- DESCRIPTION OF THE TASK -
Write down the lines exactly as they appear, from the one that contains "## Ala36 to Ser, Ala43" through the final line of the records, so that both ends are kept and no pictures come along.

[Dataset entries]
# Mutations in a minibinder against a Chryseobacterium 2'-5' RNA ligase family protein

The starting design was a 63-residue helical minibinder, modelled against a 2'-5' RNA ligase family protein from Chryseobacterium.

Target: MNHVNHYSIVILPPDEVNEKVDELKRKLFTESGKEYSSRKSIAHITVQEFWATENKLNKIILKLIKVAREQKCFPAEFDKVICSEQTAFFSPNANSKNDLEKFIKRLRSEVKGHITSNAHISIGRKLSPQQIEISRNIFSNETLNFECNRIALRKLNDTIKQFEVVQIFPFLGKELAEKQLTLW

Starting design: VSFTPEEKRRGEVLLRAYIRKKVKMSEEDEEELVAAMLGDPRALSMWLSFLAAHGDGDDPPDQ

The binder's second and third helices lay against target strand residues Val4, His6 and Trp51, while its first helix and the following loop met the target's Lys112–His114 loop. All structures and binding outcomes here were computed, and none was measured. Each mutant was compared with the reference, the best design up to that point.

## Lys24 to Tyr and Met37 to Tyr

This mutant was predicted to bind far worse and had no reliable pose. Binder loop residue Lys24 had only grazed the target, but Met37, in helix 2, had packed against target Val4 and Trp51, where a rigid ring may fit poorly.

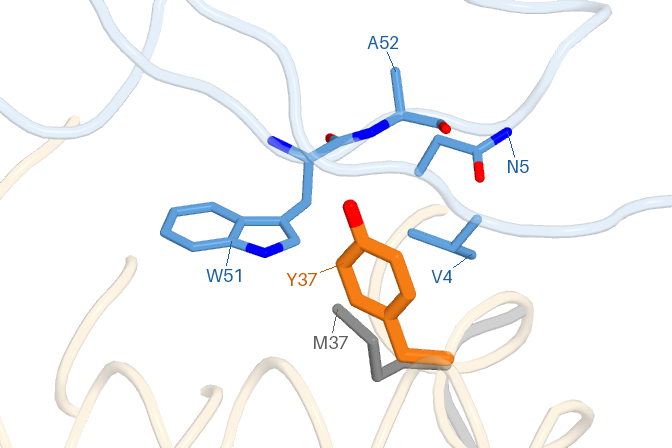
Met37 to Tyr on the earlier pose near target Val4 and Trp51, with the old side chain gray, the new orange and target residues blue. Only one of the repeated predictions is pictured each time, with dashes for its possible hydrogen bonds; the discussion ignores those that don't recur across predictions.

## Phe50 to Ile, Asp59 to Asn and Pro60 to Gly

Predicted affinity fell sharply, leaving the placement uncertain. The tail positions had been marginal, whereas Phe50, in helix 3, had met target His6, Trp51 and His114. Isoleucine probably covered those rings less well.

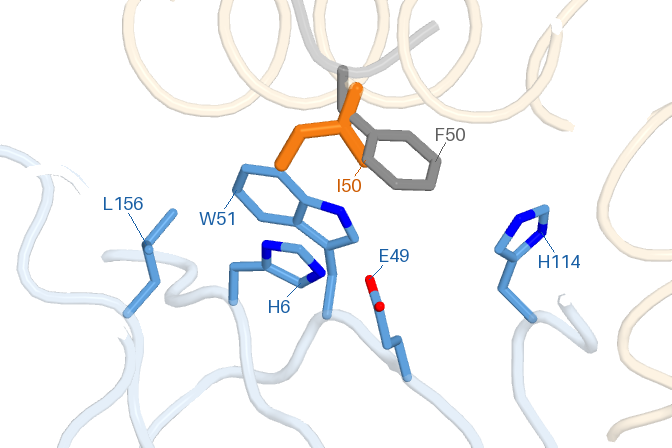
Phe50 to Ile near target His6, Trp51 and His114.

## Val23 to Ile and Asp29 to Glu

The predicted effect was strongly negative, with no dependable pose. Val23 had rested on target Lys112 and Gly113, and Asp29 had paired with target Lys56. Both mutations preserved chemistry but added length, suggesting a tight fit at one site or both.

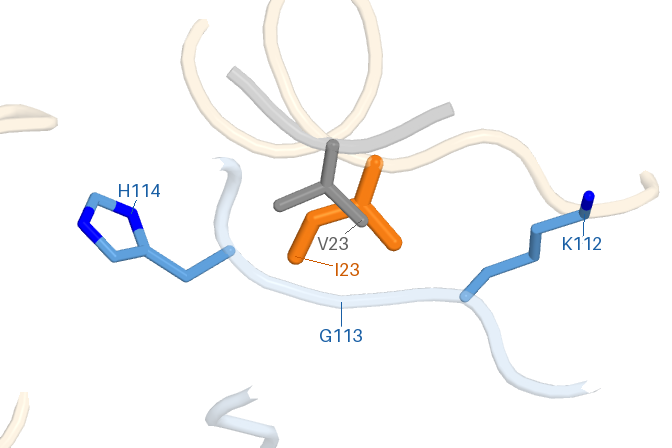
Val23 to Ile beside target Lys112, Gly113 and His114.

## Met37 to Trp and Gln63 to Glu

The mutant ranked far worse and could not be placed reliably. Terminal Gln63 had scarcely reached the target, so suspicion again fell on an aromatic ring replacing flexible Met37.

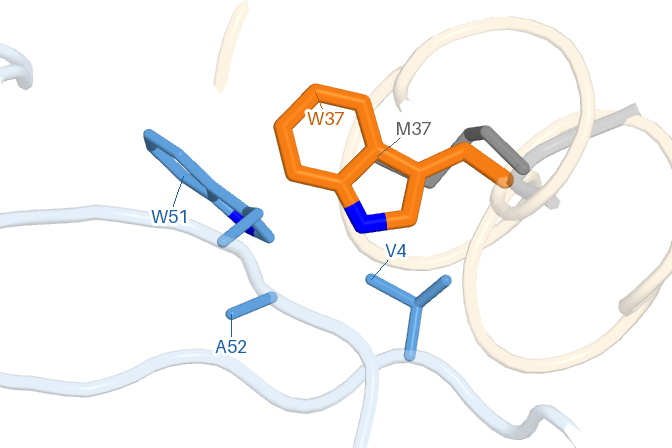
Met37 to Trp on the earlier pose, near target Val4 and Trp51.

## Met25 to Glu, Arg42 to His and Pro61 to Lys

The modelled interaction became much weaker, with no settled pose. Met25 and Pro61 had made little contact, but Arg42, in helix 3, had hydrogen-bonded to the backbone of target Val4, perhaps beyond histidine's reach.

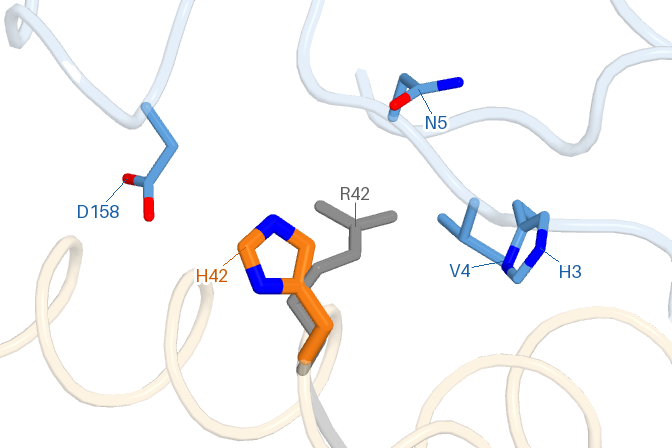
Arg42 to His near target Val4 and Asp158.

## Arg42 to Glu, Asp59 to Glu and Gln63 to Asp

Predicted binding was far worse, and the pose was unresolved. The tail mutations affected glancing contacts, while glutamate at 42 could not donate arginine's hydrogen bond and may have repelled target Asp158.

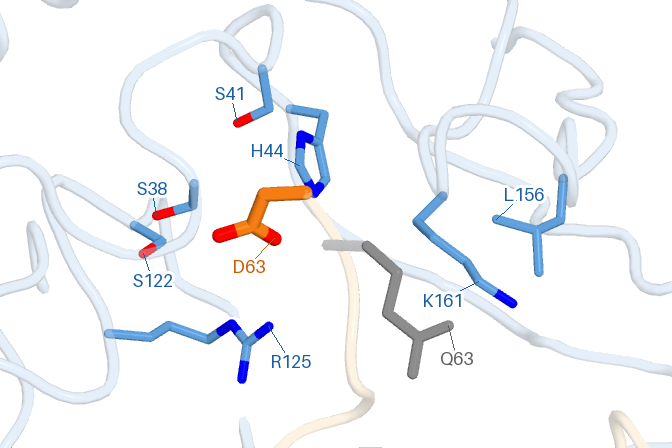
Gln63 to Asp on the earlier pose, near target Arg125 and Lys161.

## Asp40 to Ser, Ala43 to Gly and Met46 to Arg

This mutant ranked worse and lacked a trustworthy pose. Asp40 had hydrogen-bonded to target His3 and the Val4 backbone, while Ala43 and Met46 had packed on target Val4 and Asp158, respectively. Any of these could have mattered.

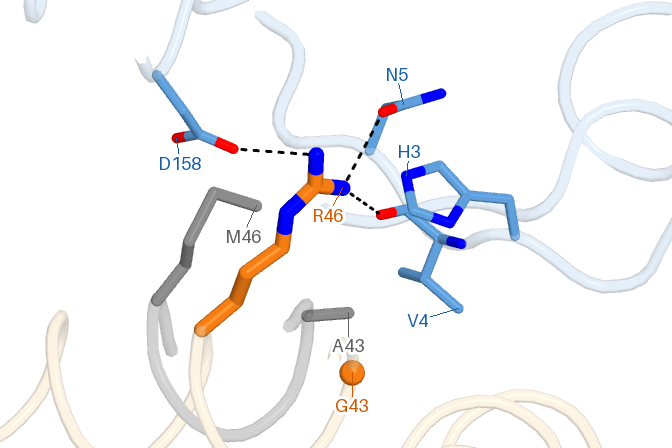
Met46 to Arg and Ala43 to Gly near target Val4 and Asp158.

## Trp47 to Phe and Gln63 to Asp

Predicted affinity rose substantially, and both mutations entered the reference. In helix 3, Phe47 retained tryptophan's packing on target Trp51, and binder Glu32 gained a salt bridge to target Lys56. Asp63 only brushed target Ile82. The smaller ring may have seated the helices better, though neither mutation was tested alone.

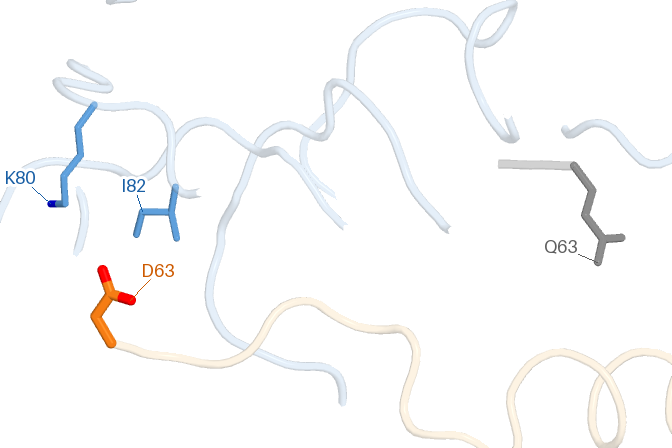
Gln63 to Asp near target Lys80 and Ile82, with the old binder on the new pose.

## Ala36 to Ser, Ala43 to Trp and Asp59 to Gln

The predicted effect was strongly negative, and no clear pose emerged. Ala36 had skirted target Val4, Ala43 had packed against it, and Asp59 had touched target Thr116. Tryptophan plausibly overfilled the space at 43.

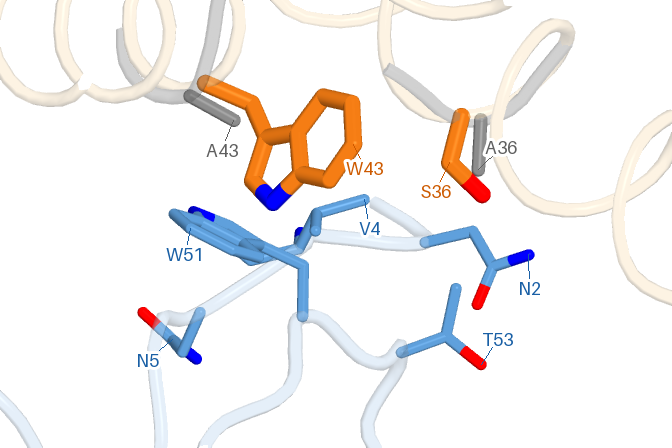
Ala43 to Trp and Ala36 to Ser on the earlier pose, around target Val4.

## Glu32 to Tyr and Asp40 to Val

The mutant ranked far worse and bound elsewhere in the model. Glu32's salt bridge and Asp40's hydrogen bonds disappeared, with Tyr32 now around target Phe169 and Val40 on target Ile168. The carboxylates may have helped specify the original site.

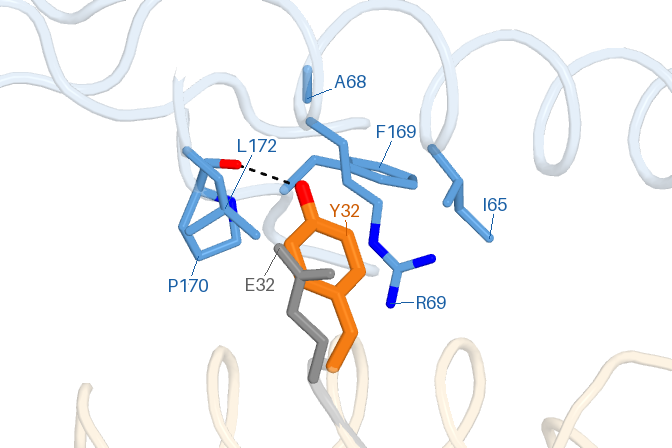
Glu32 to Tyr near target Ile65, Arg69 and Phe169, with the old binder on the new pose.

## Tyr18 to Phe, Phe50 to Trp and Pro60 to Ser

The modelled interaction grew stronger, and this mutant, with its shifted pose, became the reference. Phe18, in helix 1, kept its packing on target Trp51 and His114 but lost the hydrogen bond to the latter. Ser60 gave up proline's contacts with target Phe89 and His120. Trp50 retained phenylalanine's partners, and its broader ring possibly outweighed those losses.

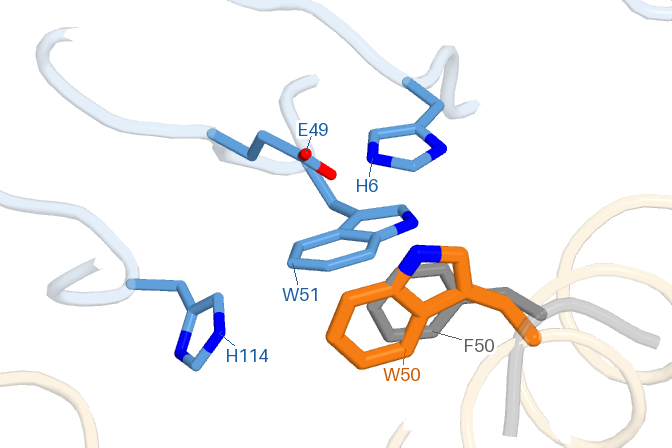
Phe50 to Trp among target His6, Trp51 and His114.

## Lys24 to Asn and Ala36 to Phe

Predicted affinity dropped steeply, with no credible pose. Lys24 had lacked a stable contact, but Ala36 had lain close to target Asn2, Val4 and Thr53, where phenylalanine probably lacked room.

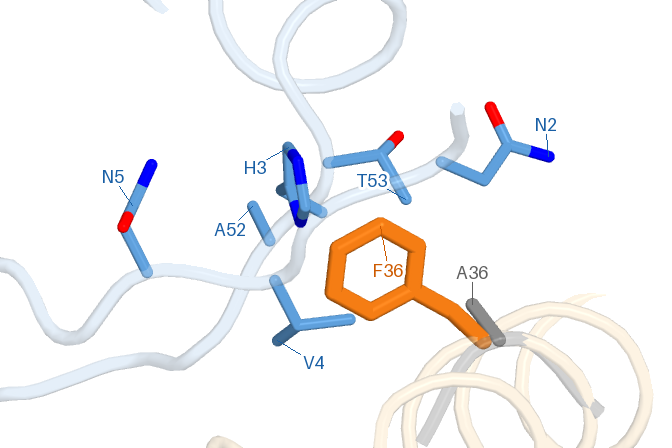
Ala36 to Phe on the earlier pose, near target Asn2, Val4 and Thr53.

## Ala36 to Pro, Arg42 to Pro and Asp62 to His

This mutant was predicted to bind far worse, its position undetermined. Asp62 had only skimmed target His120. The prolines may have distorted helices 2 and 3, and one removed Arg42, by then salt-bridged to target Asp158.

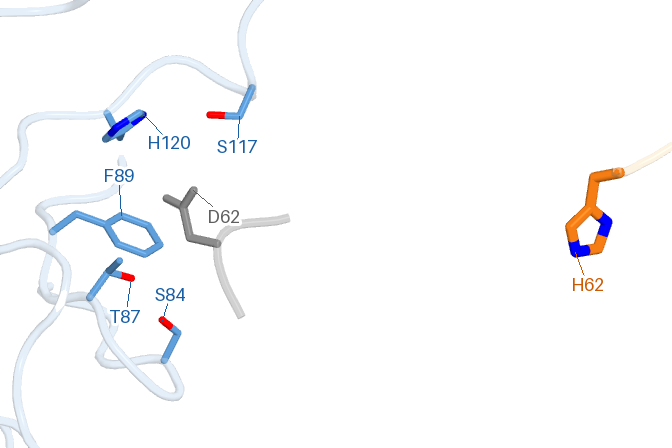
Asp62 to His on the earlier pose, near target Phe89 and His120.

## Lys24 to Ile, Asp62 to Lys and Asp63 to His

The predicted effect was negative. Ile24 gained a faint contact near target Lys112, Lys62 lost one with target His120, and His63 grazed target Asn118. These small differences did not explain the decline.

- EXERCISE RESULT -
## Ala36 to Ser, Ala43 to Trp and Asp59 to Gln

The predicted effect was strongly negative, and no clear pose emerged. Ala36 had skirted target Val4, Ala43 had packed against it, and Asp59 had touched target Thr116. Tryptophan plausibly overfilled the space at 43.

Ala43 to Trp and Ala36 to Ser on the earlier pose, around target Val4.

## Glu32 to Tyr and Asp40 to Val

The mutant ranked far worse and bound elsewhere in the model. Glu32's salt bridge and Asp40's hydrogen bonds disappeared, with Tyr32 now around target Phe169 and Val40 on target Ile168. The carboxylates may have helped specify the original site.

Glu32 to Tyr near target Ile65, Arg69 and Phe169, with the old binder on the new pose.

## Tyr18 to Phe, Phe50 to Trp and Pro60 to Ser

The modelled interaction grew stronger, and this mutant, with its shifted pose, became the reference. Phe18, in helix 1, kept its packing on target Trp51 and His114 but lost the hydrogen bond to the latter. Ser60 gave up proline's contacts with target Phe89 and His120. Trp50 retained phenylalanine's partners, and its broader ring possibly outweighed those losses.

Phe50 to Trp among target His6, Trp51 and His114.

## Lys24 to Asn and Ala36 to Phe

Predicted affinity dropped steeply, with no credible pose. Lys24 had lacked a stable contact, but Ala36 had lain close to target Asn2, Val4 and Thr53, where phenylalanine probably lacked room.

Ala36 to Phe on the earlier pose, near target Asn2, Val4 and Thr53.

## Ala36 to Pro, Arg42 to Pro and Asp62 to His

This mutant was predicted to bind far worse, its position undetermined. Asp62 had only skimmed target His120. The prolines may have distorted helices 2 and 3, and one removed Arg42, by then salt-bridged to target Asp158.

Asp62 to His on the earlier pose, near target Phe89 and His120.

## Lys24 to Ile, Asp62 to Lys and Asp63 to His

The predicted effect was negative. Ile24 gained a faint contact near target Lys112, Lys62 lost one with target His120, and His63 grazed target Asn118. These small differences did not explain the decline.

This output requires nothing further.